From that day on it was noticed that a complete change had taken place in the manner of the Duke of Durazzo towards King Andrew—or, to give the latter the only title hitherto accorded to him, the Duke of Calabria. For, whereas hitherto Charles had shown himself the reverse of friendly towards Andrew, and had been ever the loudest in his denial of Andrew’s right to be crowned King of Naples, he now overwhelmed the Hungarian with every kind of courtesy and friendly advance. Charles even took pains to propitiate Andrew’s shadow, the honest Dominican, excusing himself to Father Robert for his outrageous conduct in proclaiming Joan alone as their new Queen to the people of Naples by pleading the necessity of making an apparent concession to the popular dislike of the Hungarian element in the kingdom. He did not hesitate to declare to Father Robert his detestation of the persons who were bent upon estranging the young Queen from her husband for their own ends; finally he concluded by placing what power he possessed at the monk’s disposal for the purpose of defeating the machinations of Joan’s treacherous favourites directed against her rightful husband and the legal partner of her throne.

To these assurances Father Robert lent a willing, although not an entirely believing, ear; for he could only attribute the change in Duke Charles to some misunderstanding with the young Queen.

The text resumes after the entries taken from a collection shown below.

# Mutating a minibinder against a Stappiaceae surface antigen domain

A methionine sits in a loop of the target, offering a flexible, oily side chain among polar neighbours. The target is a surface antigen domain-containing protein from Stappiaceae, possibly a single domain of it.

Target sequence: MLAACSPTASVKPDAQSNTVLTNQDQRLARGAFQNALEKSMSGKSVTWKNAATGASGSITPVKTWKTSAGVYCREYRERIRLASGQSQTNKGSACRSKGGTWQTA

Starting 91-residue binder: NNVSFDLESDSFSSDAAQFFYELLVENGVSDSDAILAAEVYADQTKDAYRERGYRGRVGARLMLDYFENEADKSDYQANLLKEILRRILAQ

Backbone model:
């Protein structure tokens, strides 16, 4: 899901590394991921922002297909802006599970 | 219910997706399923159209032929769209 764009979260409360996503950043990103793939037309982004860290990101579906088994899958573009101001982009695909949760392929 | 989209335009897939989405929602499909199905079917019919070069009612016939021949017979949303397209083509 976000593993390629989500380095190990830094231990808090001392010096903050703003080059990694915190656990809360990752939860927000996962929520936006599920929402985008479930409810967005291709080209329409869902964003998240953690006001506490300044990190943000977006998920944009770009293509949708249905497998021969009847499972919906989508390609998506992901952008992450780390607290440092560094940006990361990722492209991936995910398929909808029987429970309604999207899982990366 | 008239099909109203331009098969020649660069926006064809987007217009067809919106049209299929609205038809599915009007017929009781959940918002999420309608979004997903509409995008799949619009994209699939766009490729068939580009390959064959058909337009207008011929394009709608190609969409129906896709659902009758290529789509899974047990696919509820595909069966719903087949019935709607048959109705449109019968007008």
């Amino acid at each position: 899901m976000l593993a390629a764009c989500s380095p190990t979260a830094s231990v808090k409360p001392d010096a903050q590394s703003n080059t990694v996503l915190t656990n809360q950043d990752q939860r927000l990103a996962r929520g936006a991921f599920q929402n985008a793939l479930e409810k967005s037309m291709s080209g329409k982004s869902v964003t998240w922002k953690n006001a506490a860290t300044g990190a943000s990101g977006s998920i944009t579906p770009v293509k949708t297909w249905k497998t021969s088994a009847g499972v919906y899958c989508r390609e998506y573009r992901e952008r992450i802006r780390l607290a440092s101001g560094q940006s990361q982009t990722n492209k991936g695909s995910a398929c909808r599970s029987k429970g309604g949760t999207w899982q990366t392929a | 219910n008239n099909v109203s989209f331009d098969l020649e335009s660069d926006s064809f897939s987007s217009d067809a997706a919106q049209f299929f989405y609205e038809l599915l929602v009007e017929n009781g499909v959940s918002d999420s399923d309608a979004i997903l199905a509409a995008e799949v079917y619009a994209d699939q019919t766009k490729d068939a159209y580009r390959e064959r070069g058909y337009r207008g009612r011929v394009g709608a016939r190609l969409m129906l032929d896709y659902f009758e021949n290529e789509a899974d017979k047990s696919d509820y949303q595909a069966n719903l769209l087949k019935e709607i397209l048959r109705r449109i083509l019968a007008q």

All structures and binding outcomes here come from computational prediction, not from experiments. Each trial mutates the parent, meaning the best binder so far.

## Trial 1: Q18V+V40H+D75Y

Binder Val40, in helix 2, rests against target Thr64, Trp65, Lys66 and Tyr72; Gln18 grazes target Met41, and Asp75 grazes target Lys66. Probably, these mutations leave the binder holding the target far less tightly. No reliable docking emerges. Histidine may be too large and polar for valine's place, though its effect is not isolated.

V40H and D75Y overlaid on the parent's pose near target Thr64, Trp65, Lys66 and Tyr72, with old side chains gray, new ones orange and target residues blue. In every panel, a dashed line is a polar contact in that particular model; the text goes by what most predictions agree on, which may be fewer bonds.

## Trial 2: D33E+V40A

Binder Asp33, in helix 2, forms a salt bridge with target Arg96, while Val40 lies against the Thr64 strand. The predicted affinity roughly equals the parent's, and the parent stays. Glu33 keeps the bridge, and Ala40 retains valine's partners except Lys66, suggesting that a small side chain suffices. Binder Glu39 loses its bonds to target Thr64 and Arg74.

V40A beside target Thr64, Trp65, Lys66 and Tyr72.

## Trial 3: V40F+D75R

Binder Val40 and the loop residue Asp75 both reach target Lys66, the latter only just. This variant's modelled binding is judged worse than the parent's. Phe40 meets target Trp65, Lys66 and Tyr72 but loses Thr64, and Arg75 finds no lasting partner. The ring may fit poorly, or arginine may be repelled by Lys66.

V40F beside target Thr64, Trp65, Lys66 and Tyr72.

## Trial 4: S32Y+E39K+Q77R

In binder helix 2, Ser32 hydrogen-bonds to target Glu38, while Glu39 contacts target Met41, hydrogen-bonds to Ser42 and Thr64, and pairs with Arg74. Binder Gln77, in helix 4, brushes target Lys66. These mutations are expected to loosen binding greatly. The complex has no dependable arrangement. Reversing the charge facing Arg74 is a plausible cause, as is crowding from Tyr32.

At the same time, Charles and Andrew of Hungary were become the closest of comrades; never, now, was Andrew seen in public without his Albanian cousin by marriage; never did he withdraw himself from the circle of his friends to the seclusion of his apartments but Charles of Durazzo walked at his elbow.

And so things went on for a while, until at length the whole Court was ranged definitely on one side or on the other: on that of Queen Joan and the Neapolitan people itself to whom Andrew and his followers were entirely odious, or, else, on that of Andrew and those who hoped eventually to make him sole sovereign of Naples to their own advantage—the Hungarian “Hey-ducs,” the Count of Altamura, and their kind.